When this correspondent visited Pearl Academy’s training centre in Naraina Industrial Area in Delhi and claimed to be the brother of a girl who wanted to join the institute, the counsellor asked him to pay 60% extra fee and get a recommendation from an export house as all the seats were filled up and admissions could only be done under a special category. When asked if the degree would be valid in any university in India for postgraduation courses, the counsellor said, “These are international degrees. They may not be valid in India but they are valid worldwide. We have been offering these degrees for several years but no one has ever questioned their validity.”

Questioning validity

Any joint degree agreement between an Indian institute (not a university) and international university violates of UGC Act 1956, UGC’s Foreign Educational Institution Regulations 2012 and Assocation of Indian Universities provisions to collaborate with foreign universities and grant degrees. Section 22 (1) of UGC Act of 1956 states that degrees can only be awarded by a university established under a Central act, a state act or an institution deemed to be a university under section 3 or an institution especially empowered by an Act of Parliament.

“These institutes (mentioned above) are not universities. Their collaboration with an international institute is in violation of UGC’s Foreign Educational Institution Regulations 2012 which makes it mandatory for any institute to affiliate with a university, have NAAC (National Assessment and Accreditation Council) accreditation and get MoUs signed with foreign institutions approved by UGC. Under whose permission have universities like NTU and Lancaster entered India?”asks a senior UGC official.

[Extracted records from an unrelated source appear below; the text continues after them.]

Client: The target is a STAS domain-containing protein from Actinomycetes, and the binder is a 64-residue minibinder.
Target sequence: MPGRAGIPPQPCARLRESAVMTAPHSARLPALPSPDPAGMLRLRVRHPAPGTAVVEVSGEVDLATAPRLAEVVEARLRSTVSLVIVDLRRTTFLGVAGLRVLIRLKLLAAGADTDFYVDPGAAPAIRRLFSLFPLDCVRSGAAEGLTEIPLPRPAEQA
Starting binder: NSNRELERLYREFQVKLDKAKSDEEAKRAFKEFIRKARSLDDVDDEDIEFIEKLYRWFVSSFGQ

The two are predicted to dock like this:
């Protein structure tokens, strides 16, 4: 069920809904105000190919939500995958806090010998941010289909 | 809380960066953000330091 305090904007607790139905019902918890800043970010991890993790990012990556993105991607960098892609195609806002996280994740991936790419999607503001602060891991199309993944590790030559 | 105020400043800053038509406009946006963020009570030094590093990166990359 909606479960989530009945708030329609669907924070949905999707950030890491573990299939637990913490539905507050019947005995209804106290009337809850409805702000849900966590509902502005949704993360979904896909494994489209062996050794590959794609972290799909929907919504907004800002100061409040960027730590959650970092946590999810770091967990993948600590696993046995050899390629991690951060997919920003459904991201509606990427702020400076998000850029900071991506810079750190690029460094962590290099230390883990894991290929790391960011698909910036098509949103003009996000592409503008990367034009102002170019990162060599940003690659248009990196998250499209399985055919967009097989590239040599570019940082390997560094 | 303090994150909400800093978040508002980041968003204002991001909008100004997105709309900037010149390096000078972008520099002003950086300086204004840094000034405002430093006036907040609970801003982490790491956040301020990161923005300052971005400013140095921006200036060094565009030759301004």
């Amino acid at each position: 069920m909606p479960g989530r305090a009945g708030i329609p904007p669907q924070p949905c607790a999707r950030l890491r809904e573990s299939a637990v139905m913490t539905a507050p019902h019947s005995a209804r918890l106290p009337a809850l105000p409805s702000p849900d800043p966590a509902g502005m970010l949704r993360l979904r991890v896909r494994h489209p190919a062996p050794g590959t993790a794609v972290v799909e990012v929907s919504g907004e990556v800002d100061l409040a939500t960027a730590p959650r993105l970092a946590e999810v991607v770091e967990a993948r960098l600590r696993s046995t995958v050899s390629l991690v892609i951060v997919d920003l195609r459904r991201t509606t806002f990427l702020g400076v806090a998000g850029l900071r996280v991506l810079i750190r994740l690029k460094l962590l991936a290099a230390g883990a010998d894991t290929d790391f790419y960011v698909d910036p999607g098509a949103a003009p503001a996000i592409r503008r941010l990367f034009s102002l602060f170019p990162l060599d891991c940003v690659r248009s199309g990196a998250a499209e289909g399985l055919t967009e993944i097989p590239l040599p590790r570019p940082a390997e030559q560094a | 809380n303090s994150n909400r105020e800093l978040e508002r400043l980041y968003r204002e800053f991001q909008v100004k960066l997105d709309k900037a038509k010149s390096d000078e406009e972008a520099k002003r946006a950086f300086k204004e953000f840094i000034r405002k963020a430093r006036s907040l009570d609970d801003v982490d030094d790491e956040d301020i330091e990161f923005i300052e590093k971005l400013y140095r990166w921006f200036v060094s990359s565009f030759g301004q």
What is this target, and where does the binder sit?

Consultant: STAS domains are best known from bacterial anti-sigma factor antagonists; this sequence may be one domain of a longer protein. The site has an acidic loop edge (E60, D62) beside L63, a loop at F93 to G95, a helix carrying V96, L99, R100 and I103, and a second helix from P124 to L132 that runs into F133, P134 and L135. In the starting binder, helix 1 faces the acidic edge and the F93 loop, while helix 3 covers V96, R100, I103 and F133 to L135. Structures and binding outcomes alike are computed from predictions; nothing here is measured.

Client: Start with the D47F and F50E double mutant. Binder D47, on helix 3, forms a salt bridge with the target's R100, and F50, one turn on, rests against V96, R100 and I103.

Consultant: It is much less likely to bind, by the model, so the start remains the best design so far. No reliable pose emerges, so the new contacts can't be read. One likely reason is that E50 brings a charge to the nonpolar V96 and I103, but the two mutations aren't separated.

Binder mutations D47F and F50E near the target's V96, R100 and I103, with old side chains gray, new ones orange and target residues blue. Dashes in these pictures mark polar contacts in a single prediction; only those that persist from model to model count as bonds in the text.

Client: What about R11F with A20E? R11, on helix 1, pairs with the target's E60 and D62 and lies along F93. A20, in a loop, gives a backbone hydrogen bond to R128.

When asked about the process of acquiring an equivalence certificate for a degree awarded by a foreign university, Prof Furqan Qamar, secretary general, AIU says one of the conditions is that the “student should have pursued the programme of the study full time as a regular student on the campus of the foreign university.” Students of many of these private Indian institutes were not full-time, regular students on the campus of the foreign university, “AIU shall not be able to accord equivalence to such qualifications,” says Prof Qamar.

Degrees granted for technical education would only be valid if “the institute (in question) collaborating with the foreign university is affiliated to an Indian university. Tripartite MoUs signed among three parties – the institute, the university it’s affiliated to and the foreign university – should have the AICTE’s nod,” says Avinash Pant, chairman (officiating), AICTE.

‘Pearl a leading institute’

When asked about the provision under which Pearl Academy was granting joint degrees to the students in India, Sharad Mehra, chief executive officer, agrees that as far as validity is concerned the Pearl-Nottingham Trent University degree is not valid under the present regulatory framework for granting degrees in India. However, he says, “Pearl Academy strives to be amongst the leading global institutes in design, fashion and creative business education through continuous innovation, high quality standards and delightful experience to students, employees and industry partners. With a focus on student outcomes we have for the last 22 years trained over 6,000 students to become productive members of society.”

The institute, Mehra says, has, “From 1993, developed our quality systems in accordance with the requirements of the British Quality Assurance Agency (QAA) and our Academic Standards and Quality Control team works across all campuses to ensure that.”

Mehra adds that every course undergoes a rigorous curriculum approval process which engages industry, faculty, alumni and current students.